Autre bémol de l’U-Multirank pointé à l’Université Saint-Louis: l’impossibilité d’appliquer certains critères de ce classement au secteur des sciences humaines et sociales. C’est le cas du nombre de brevets, de «partenariats industriels» ou encore du relevé du nombre de publications scientifiques.

« Le nombre des publications est comptabilisé par le moteur de recherche « Web of Science », dont la fiabilité est sans doute adéquate dans le secteur des sciences ou dans celui des sciences de la vie, mais totalement insuffisante dans le secteur des sciences humaines et sociales », pointe le Pr Jadoul. « Pour cinq articles de sciences humaines et sociales publiés dans des revues scientifiques à comité de lecture, un seul est en effet recensé par «Web of Science» », estime-t-il.

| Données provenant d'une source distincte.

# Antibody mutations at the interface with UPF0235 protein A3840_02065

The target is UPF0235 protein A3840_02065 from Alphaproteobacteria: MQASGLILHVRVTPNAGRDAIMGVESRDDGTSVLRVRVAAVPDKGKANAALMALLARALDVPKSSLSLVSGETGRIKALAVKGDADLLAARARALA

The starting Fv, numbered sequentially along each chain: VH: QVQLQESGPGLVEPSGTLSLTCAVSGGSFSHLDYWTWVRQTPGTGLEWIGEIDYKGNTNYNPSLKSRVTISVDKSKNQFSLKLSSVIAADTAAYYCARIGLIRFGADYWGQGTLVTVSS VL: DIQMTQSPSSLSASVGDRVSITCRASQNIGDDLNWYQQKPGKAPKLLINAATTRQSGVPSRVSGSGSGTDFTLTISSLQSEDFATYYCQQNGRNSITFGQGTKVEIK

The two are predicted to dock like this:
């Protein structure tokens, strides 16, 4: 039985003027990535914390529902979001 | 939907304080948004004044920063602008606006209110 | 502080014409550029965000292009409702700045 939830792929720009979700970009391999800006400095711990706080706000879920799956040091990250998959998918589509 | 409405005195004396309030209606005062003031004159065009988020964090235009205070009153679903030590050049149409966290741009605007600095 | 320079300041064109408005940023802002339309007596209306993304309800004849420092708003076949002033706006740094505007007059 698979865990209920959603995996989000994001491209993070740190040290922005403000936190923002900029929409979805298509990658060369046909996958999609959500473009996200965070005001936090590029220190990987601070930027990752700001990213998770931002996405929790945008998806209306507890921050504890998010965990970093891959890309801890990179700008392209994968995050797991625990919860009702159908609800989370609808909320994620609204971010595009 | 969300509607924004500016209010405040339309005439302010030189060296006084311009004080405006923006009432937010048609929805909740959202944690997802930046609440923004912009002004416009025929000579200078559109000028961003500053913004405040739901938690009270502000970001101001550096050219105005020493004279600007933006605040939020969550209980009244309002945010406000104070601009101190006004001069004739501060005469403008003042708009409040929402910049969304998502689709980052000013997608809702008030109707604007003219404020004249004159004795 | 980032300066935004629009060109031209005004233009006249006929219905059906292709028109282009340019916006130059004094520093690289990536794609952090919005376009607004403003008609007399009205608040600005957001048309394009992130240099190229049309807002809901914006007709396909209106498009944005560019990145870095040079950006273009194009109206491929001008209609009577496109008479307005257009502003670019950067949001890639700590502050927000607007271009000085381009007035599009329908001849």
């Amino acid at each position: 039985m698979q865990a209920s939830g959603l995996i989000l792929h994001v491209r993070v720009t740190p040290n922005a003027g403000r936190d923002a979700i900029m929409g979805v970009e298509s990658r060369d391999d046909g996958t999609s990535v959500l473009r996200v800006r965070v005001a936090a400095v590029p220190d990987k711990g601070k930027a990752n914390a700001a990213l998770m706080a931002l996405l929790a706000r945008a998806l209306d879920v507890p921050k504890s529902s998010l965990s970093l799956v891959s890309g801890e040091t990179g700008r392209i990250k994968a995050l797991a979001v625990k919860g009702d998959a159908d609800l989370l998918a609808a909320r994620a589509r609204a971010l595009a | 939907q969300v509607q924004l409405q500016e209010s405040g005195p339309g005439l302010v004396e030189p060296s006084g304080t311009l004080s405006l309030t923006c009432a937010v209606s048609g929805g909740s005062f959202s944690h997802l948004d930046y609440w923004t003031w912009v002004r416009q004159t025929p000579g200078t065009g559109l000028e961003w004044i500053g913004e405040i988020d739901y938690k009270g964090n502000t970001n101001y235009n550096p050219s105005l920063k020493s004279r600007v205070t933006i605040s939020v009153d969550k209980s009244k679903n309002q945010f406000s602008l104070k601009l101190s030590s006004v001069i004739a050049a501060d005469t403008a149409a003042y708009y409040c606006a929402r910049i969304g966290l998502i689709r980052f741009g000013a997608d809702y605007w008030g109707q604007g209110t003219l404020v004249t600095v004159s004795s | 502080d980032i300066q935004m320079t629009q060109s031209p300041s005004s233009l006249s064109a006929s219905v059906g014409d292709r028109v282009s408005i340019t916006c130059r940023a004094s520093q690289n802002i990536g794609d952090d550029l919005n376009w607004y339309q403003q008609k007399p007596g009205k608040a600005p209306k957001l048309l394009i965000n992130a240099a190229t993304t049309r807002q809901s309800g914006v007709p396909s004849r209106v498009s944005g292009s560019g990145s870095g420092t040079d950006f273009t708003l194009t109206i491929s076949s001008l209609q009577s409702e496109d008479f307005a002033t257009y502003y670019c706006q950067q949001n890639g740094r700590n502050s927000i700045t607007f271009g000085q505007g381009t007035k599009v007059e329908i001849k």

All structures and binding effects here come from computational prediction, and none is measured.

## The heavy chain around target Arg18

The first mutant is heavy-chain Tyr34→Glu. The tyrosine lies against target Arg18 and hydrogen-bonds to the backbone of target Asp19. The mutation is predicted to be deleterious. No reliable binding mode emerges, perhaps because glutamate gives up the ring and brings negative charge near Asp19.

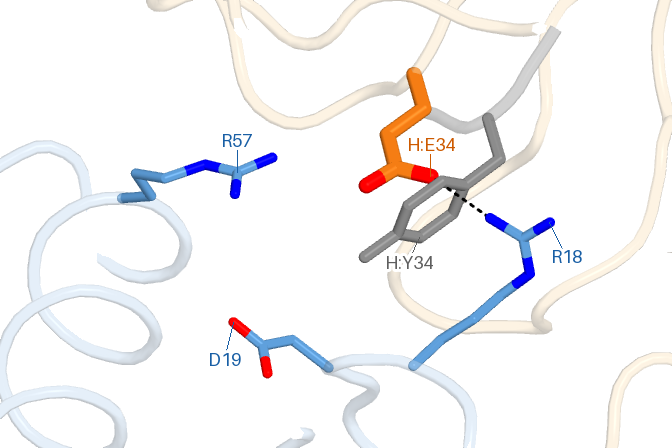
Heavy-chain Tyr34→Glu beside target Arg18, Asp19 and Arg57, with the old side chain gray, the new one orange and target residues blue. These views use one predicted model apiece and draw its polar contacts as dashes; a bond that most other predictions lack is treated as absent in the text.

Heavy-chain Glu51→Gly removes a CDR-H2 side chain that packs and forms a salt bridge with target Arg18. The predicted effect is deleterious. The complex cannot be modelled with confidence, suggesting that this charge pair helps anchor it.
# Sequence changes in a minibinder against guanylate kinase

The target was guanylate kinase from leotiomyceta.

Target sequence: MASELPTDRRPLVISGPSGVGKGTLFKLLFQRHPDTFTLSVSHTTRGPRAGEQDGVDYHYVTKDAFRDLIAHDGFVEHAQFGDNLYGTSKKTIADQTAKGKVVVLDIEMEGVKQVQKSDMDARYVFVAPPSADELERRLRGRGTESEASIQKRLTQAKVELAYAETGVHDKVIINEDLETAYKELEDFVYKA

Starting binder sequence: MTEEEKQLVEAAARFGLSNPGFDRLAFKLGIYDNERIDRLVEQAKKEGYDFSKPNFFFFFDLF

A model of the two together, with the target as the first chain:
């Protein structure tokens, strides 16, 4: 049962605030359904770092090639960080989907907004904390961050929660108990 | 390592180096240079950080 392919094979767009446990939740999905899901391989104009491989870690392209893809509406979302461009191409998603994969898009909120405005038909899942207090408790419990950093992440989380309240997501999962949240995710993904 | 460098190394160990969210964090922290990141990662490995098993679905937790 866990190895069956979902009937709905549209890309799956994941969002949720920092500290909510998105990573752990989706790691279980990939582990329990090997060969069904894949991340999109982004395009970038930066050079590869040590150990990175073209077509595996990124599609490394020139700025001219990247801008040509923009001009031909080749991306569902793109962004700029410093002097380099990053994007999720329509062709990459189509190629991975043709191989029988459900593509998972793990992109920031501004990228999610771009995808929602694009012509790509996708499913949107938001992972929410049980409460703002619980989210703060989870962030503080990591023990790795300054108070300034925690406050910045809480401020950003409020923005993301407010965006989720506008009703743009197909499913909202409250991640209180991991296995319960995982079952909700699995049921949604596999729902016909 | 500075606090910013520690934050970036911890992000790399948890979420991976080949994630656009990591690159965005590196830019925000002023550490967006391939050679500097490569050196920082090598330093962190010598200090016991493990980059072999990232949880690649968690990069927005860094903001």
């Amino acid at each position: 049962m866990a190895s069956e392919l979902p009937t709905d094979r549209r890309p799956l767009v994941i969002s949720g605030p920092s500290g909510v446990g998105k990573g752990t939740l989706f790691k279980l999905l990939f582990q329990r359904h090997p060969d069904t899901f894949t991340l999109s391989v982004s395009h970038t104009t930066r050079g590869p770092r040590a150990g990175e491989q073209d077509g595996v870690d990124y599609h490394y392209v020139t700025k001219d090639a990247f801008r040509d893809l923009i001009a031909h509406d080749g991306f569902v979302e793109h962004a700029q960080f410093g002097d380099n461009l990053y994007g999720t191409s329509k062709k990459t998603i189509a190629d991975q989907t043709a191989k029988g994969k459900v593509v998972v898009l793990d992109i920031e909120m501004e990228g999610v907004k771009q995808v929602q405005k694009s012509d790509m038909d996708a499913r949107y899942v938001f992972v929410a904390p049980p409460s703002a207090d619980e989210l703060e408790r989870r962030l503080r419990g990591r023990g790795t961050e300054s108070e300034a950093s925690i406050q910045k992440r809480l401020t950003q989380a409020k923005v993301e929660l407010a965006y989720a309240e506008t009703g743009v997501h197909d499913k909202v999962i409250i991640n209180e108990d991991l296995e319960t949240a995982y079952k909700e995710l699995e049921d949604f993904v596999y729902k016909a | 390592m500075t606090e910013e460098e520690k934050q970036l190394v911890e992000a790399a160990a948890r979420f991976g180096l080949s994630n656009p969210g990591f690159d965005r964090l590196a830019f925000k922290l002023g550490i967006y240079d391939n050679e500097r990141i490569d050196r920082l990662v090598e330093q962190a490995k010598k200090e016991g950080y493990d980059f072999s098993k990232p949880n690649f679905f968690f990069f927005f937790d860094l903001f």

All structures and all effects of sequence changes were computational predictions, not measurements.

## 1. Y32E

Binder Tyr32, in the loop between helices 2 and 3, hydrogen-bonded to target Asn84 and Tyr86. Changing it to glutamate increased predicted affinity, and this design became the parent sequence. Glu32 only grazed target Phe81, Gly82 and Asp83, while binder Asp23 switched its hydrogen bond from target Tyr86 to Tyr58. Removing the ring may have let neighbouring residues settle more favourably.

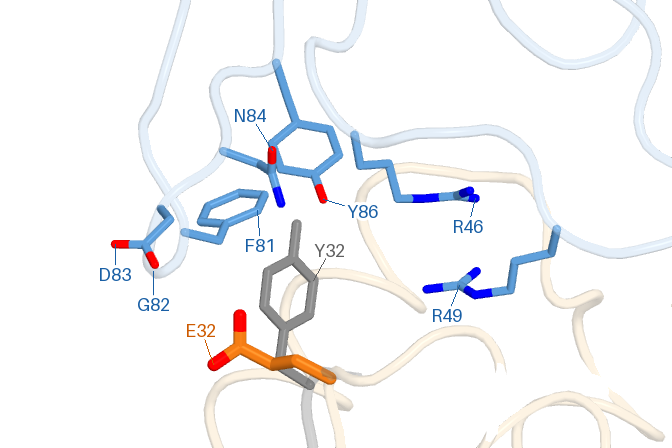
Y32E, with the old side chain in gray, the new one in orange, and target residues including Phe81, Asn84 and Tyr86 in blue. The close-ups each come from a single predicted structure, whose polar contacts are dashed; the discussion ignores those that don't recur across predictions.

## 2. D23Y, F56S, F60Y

Chiffres absolus du nombre de publications scientifiques par université recensés par le classement U-Multirank

 

  • U.Saint-Louis: 59 publications
  • UNamur : 1.240
  • UMons: 1.737
  • UCL : 5.347
  • ULg : 6.668
  • ULB : 7.336
  • Le champion en ce qui concerne le nombre de publications est l’Université d’Harvard (USA) avec 64.989 publications scientifiques…

Points forts en FWB

 

Le classement européen pointe cependant quelques points forts des universités de la FWB. Il dresse une dizaine de palmarès de type « top 25 », pour les 1300 universités étudiées.

 

En ce qui concerne l’encadrement des étudiants en mathématique, chimie et biologie par exemple, deux universités belges se retrouvent dans le « top 10  mondial »: l’ULB et l’UCL.
L’université Saint-Louis se retrouve dans le top 25 en ce qui concerne son « engagement régional » (recherche régionale).

 

L’université de Mons est présente dans le top 25 des publications scientifiques réalisées avec des partenaires internationaux.

 

En ce qui concerne la mobilité des étudiants, il faut par contre regarder du côté de la Flandre. Le Vésalius College (VUB) et l’Université d’Hasselt sont les seuls à être mentionnés pour la Belgique. Ce sont d’ailleurs les seules universités belges néerlandophones à apparaître dans un de ces dix « top 25 » en 2016.

 

Les universités belges mécontentes de U-Multirank

 

Quand le nouveau classement européen U-Multirank a été lancé, les universités belges regardaient cette initiative avec un certain intérêt. A l’usage, l’engouement est nettement retombé. Au point que l’UCL a décidé, bien avant que ne soit publié le troisième classement U-Multirank, de ne plus y participer à l’avenir.

 

“L’outil semblait prometteur, plus précis, plus nuancé dans ses informations”, indique le Pr Jean-Christophe Renauld, prorecteur à la Recherche de l’Université Catholique de Louvain. “A l’arrivée il s’avère très complexe à alimenter en données exactes, ce qui nécessite un important travail administratif pour les universités. D’autre part, les contacts avec U-Multirank s’avèrent difficiles, même pour faire rectifier un chiffre erroné”.

 

“Des erreurs qui démontrent la fiabilité toute relative du ranking, notamment en termes de méthodologie”, pointe-t-on à l’UCL. “Une méthodologie trop hasardeuse, qui se manifeste par un manque de constance et des erreurs significatives au vu des résultats publiés d’une année à l’autre”…

 

D’autres grandes universités francophones belges pourraient suivre le mouvement et se désengager de ce projet largement subventionné par l’Union Européenne.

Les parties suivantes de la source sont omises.